I mean, “hard” isn’t even the most accurate word to describe it. It sounds so bland and so one-dimensional in comparison to how dynamic and intense it can be, good or bad. Maybe it’s harder personally because I didn’t witness a healthy marriage growing up. My parents were always fighting, with each other and with their children. Affection and romance were never seen. I consistently debated for much of my childhood about whether they did love each other or if they stayed together because their religion told them it wasn’t a good option.
Divorce is hard too.
I see marriage like an abstract painting — colors are thrown haphazardly, and yet not, all over the canvas, a plethora of shades and textures. The interpretation could be left to the imagination. It’s beautiful and it’s ugly. It’s stunning and it’s boring. Sometimes, it’s just there, in your face, hanging there, and you don’t have words for it.
Maybe it’s because of the comments I’ve gotten about being divorced that I’ve internalized the idea that no one wants to hear about a marriage that struggles. So I’ve faked my marriage, a lot, for everyone outside of it.
Let me post some selfies of us and wax poetic about how awesome our marriage is. Look at us staying together! Yay us! If you go back to when we had been together for seven years, you’d probably see a lot of this sort of thing. I needed everyone to think it was all good — despite that I was desperately afraid that we were finished.
That was some next-level bullshit I was presenting to the world.
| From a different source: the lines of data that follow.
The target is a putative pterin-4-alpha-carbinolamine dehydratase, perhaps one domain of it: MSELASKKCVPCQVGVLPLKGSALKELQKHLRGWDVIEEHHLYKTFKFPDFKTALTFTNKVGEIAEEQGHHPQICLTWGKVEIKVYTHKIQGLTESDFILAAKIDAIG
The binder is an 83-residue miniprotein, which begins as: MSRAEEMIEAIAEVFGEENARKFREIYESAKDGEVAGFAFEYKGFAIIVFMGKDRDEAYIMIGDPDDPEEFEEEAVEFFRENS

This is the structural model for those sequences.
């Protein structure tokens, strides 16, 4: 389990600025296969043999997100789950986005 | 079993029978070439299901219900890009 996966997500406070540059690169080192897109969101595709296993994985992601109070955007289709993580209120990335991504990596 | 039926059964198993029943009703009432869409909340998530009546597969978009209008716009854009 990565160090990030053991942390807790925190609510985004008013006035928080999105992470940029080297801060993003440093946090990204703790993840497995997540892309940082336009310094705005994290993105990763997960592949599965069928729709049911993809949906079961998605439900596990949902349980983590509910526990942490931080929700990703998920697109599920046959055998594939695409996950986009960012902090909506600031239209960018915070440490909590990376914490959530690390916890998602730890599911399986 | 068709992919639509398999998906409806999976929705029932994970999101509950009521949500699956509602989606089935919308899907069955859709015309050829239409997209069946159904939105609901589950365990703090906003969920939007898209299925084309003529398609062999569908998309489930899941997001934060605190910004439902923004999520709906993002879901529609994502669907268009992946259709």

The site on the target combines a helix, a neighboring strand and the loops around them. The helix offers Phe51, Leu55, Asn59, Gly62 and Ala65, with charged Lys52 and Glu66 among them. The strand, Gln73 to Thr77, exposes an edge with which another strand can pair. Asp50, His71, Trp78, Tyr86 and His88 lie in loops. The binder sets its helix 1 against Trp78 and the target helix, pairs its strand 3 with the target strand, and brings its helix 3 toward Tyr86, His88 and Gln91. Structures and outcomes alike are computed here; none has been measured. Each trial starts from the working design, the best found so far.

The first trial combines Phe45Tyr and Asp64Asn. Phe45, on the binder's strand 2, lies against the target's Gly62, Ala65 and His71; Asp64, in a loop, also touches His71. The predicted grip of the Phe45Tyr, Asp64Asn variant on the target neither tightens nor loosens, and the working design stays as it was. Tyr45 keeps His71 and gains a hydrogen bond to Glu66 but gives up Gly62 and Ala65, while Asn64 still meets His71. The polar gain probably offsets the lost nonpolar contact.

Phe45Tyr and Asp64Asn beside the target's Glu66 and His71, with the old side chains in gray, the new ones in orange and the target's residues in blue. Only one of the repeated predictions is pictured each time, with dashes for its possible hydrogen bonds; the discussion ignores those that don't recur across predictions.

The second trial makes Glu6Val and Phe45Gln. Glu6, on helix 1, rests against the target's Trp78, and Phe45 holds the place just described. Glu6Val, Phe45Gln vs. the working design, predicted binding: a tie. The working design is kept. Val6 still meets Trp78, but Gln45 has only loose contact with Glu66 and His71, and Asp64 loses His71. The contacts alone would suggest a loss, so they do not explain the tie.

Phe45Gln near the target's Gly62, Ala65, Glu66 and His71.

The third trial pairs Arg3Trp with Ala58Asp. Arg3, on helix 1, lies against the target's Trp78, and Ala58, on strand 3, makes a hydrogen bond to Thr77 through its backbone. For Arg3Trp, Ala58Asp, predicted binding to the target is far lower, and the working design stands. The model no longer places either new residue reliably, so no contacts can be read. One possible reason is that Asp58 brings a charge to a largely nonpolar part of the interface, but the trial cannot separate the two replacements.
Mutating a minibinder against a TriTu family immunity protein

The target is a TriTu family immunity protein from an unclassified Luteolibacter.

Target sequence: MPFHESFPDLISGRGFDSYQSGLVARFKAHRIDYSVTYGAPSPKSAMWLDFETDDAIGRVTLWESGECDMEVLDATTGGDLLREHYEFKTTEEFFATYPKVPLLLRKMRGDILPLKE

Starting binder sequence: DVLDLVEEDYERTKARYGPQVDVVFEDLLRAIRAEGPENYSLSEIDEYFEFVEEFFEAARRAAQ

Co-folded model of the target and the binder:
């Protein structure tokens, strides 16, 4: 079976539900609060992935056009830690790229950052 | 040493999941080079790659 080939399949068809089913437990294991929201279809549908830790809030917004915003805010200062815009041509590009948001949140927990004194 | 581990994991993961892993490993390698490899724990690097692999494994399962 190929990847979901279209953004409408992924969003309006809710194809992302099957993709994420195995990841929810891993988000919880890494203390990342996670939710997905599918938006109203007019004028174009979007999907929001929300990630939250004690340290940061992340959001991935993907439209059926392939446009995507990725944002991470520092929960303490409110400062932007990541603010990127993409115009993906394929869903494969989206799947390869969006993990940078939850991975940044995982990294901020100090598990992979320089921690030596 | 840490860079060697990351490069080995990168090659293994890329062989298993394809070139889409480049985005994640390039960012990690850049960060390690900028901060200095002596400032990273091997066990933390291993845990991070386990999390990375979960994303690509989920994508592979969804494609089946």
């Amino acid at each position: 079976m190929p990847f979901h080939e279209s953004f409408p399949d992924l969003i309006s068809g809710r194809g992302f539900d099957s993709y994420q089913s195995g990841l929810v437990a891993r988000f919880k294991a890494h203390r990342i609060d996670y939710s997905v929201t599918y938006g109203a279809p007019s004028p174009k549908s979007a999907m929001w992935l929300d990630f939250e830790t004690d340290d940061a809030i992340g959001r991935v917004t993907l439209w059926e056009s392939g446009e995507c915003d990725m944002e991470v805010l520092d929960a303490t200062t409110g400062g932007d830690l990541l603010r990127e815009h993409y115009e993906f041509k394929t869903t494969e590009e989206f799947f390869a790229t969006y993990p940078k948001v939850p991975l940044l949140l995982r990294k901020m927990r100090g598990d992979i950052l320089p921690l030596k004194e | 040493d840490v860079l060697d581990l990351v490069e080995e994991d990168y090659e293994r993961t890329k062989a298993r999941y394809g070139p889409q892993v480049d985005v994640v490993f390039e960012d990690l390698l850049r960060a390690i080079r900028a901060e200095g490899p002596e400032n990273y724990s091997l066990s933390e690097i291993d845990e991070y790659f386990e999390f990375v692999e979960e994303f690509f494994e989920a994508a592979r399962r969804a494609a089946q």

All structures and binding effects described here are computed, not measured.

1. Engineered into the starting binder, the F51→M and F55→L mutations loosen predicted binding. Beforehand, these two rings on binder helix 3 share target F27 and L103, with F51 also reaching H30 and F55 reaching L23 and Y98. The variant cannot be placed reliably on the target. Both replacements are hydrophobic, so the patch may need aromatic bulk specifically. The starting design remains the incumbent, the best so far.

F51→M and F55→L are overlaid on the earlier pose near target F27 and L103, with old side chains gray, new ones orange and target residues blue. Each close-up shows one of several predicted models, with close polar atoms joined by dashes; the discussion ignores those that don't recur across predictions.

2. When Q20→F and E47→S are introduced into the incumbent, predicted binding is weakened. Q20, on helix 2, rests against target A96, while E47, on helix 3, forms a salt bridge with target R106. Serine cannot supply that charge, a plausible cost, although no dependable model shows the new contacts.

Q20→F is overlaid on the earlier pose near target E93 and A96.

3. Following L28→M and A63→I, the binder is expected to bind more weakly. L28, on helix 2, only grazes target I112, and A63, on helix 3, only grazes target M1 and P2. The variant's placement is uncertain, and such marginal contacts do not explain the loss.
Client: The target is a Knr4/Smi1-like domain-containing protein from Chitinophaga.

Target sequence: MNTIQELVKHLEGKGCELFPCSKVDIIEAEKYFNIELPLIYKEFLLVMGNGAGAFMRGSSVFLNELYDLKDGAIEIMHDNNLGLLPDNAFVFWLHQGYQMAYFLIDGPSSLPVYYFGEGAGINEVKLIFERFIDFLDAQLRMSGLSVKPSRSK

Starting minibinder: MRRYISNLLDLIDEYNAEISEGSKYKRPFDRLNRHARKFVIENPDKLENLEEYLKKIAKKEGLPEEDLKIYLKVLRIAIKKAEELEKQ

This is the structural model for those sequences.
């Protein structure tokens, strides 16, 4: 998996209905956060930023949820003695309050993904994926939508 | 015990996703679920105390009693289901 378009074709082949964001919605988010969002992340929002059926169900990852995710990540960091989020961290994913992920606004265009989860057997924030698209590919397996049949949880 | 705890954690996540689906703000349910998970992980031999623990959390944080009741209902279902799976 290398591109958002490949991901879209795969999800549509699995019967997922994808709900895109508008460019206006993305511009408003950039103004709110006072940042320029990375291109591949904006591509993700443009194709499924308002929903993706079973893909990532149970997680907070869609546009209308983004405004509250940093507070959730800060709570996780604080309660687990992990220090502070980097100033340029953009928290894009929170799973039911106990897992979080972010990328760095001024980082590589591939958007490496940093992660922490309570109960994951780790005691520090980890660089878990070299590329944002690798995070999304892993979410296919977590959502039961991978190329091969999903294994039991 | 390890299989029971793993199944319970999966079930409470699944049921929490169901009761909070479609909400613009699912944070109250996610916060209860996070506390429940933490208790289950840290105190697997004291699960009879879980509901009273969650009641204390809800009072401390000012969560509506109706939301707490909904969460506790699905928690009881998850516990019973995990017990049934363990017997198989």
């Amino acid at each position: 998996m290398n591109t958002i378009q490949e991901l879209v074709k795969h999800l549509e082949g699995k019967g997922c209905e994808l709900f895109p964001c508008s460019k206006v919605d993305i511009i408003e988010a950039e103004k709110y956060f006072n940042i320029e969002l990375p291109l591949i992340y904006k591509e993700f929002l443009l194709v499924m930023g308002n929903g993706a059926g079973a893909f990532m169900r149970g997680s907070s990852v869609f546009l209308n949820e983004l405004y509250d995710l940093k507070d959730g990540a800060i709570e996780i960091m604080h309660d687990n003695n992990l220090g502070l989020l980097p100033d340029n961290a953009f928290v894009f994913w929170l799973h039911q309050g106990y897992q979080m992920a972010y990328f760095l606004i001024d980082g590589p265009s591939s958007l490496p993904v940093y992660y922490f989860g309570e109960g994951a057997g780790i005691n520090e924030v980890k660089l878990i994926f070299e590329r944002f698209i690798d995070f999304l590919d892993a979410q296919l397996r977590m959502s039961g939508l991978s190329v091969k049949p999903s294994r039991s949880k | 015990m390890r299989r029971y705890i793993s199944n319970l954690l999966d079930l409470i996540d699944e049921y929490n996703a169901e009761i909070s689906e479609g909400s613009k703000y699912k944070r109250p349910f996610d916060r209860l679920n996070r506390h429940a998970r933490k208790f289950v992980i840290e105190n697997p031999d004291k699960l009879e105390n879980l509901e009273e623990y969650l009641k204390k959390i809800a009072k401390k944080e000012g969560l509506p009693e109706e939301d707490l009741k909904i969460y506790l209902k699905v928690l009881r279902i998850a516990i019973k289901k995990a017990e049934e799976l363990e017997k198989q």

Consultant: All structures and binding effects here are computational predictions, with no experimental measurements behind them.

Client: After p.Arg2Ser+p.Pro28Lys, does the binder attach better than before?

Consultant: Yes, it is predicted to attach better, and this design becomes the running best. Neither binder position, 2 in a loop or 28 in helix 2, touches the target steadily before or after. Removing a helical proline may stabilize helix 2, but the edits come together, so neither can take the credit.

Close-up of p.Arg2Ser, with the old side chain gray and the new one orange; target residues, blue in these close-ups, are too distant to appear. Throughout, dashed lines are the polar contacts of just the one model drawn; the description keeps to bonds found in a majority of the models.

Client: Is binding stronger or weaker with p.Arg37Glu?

We’re still here (Dude, 11 years. What?) somehow, even despite the fact that I wrote three months ago about our marriage failing. It was and has come close to the proverbial edge of destruction so many times. I didn’t post about the painstaking discussions that we had. I didn’t talk about how we both cheated on each other, one out of neglect, the other out of spite. I didn’t post about our inability to communicate or when we finally made progress with that. I didn’t post about the discussions we’ve had about polyamory. I didn’t post how those discussions opened us up to learning more about each other and ourselves. I didn’t post about the times we tripped over each in a rush to be meaner and angrier. I also didn’t post how we apologized for a lot of things, or that we admitted that we have both fucked up in various ways in this relationship. There is so much shame, whether it’s self-imposed or a societal standard, in admitting that relationships are not always pretty.
At least that’s what I’ve gathered from social media.
There’s also nothing wrong with being proud that your marriage and relationship is good. There is something wrong, however, when we begin to compare ourselves to the snapshots that people give us into their relationship and assume that, unlike our own relationship, they don’t have similar struggles. There is something wrong when we believe that marriages exist in the realm of those memes that shit on those of us who have divorced or “given up,” and the sappy ones about how great our spouses and marriages are — like there is no middle ground, no neutral territory.
I like middle ground.
That’s where my marriage is right now, existing primarily in some of that aforementioned middle ground where we have enough space for each of our eclectic needs and differences. It’s not working because we have some magical all-encompassing love for one another, or have found some bulletproof formula to making this work. It’s working because we’ve stopped clinging to the idea that marriage has to be perfect and exist as what others tell us it should. Every relationship seems to have its own set of rules and none of them are wrong. You do you.
But I think despite our differences, we can all honestly say marriage can be hard, right?